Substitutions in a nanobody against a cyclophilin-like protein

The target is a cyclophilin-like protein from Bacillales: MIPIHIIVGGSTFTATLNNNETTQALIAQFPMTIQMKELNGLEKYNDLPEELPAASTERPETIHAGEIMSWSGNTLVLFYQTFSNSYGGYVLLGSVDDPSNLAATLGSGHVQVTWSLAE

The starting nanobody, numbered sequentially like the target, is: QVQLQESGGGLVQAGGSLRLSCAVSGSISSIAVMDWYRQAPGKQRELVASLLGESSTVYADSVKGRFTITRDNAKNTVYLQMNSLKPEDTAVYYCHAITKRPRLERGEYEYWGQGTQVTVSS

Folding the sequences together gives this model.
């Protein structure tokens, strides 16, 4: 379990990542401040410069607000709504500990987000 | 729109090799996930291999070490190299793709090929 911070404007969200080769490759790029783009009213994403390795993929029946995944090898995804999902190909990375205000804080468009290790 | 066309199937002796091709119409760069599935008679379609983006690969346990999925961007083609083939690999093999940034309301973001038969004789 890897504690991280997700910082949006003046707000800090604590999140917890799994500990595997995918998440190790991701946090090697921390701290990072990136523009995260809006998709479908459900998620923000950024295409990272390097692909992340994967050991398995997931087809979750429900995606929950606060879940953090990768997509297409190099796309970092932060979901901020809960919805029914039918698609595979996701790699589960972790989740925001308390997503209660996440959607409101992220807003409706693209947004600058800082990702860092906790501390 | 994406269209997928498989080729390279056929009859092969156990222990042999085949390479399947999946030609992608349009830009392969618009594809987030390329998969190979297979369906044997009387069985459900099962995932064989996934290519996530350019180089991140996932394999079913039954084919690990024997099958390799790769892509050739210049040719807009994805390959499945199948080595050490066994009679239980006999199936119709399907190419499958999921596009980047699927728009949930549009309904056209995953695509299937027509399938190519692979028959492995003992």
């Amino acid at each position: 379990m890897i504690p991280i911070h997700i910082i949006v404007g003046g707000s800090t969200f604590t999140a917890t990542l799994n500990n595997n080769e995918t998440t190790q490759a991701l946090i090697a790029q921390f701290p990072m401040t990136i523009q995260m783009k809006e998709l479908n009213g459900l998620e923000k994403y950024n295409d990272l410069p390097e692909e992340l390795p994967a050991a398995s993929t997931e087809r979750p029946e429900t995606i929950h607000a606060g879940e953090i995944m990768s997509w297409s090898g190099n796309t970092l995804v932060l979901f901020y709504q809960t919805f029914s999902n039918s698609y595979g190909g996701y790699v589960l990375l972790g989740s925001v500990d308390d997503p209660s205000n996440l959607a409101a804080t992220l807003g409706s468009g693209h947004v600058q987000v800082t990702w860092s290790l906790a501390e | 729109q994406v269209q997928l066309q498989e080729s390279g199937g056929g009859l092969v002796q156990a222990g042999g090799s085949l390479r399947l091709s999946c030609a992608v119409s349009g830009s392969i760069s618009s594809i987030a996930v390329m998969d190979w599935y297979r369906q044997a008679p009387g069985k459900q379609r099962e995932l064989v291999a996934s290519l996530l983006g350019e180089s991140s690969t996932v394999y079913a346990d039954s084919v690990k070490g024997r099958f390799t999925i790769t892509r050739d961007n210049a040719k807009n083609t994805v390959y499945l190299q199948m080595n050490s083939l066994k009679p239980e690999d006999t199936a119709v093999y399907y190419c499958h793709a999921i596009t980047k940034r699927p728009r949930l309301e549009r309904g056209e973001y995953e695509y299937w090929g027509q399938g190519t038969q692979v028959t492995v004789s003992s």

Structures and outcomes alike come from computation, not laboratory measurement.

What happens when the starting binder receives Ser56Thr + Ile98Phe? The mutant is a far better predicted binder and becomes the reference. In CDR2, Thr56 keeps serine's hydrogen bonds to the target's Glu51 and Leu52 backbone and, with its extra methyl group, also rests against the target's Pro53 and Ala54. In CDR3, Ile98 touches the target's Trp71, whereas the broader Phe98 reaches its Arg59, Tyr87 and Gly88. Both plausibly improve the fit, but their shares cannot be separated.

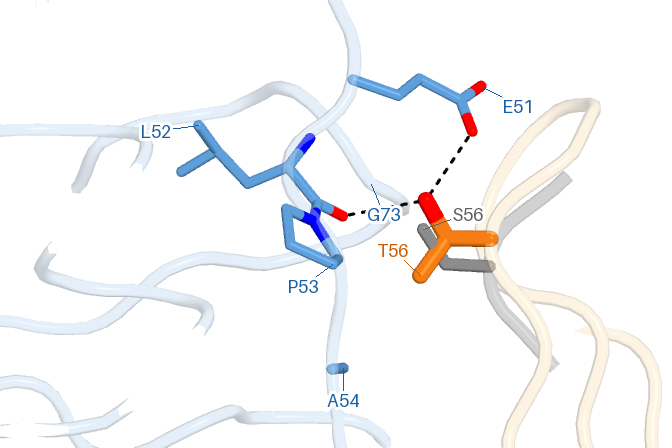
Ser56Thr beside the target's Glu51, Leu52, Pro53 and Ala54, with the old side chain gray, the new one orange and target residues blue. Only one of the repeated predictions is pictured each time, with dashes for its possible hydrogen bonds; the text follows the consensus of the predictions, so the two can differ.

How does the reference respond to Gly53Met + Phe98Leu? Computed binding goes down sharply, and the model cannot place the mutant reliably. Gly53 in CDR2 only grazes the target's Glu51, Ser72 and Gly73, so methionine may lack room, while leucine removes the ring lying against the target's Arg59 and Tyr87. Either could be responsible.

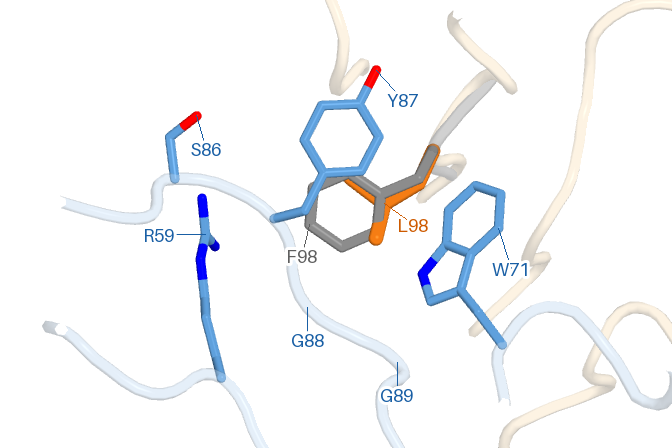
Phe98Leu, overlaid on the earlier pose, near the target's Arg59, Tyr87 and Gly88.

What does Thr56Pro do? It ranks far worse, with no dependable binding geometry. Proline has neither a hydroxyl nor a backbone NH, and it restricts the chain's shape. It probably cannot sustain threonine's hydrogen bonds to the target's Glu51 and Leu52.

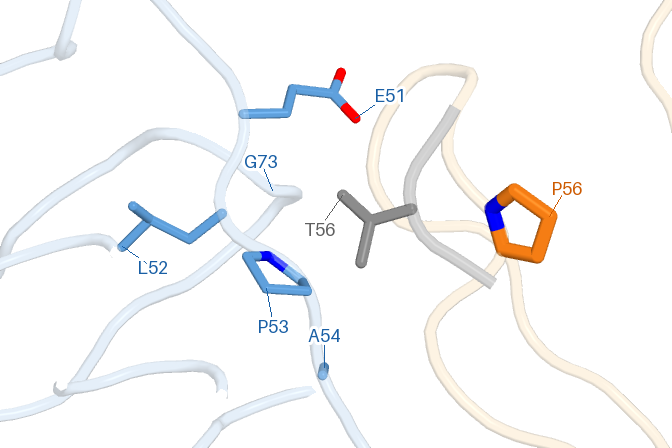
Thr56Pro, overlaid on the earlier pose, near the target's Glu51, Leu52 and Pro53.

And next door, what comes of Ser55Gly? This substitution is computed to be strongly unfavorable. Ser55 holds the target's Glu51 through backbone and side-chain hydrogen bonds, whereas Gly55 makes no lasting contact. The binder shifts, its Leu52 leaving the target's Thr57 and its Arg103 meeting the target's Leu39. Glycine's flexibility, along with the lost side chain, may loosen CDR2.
-.-.-
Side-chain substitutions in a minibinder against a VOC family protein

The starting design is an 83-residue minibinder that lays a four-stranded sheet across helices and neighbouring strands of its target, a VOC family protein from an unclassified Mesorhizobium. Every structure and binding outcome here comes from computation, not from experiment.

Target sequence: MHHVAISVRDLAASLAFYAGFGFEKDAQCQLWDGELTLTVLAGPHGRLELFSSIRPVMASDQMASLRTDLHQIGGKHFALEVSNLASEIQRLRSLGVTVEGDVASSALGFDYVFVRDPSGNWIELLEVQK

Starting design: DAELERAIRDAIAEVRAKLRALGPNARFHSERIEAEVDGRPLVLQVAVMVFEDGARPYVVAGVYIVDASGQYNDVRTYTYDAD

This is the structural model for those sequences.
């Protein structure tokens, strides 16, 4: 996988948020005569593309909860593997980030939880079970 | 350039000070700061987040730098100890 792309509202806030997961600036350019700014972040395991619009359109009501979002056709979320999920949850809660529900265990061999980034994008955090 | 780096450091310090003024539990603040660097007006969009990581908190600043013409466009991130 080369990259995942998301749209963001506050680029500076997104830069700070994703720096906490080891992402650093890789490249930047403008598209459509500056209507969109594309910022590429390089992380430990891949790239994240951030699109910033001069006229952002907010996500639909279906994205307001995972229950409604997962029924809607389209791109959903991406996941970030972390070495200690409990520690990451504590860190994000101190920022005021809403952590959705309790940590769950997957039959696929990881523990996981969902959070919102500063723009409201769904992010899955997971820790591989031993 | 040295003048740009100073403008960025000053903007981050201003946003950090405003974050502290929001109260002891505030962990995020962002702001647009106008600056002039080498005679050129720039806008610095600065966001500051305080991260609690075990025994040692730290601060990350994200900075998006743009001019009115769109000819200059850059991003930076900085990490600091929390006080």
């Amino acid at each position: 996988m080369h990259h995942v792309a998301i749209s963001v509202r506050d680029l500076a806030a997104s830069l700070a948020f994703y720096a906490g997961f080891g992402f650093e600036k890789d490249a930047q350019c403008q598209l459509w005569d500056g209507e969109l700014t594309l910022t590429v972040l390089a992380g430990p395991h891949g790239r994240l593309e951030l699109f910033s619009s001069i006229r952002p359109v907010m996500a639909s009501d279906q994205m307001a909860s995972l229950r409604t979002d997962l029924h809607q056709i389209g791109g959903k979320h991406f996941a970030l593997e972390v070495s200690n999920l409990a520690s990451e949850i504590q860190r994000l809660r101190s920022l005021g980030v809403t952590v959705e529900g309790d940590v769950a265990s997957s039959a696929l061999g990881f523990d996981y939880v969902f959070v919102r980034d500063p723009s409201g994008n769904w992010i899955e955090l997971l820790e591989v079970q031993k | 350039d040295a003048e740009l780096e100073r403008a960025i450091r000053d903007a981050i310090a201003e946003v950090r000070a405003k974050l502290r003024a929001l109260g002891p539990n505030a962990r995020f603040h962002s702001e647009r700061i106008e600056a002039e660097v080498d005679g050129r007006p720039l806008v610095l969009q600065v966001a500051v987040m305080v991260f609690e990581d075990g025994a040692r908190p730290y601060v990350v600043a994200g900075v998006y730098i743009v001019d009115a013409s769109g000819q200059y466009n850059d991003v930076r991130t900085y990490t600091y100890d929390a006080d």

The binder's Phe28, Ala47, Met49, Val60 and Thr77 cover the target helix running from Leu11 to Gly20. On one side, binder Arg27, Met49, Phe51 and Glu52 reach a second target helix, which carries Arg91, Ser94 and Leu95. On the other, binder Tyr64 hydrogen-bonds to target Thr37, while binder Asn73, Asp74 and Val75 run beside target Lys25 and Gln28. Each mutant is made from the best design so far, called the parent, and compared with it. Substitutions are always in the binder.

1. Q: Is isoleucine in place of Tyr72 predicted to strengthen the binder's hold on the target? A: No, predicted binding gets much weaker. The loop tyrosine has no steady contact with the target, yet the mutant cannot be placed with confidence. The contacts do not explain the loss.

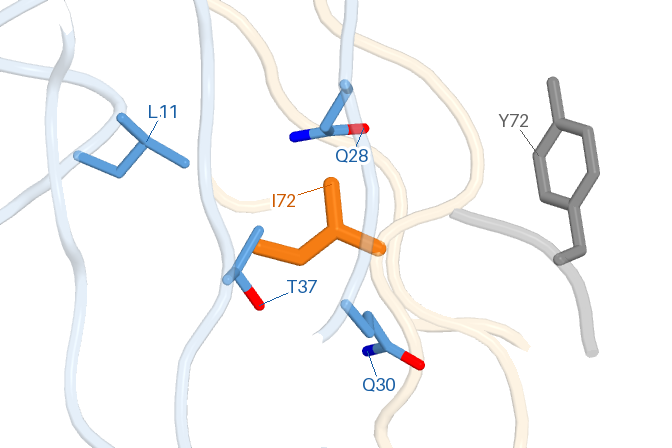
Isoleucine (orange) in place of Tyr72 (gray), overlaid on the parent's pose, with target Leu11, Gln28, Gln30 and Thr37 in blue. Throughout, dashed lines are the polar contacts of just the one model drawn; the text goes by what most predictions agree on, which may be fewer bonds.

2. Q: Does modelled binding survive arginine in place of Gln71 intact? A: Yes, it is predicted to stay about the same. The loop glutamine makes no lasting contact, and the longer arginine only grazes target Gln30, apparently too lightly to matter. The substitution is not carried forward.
-.-.-
» **Your assignment**:
Some lines of the data above may hold the word "lasting"; report how many do, and nothing else.

» **Solution to the exercise**:
2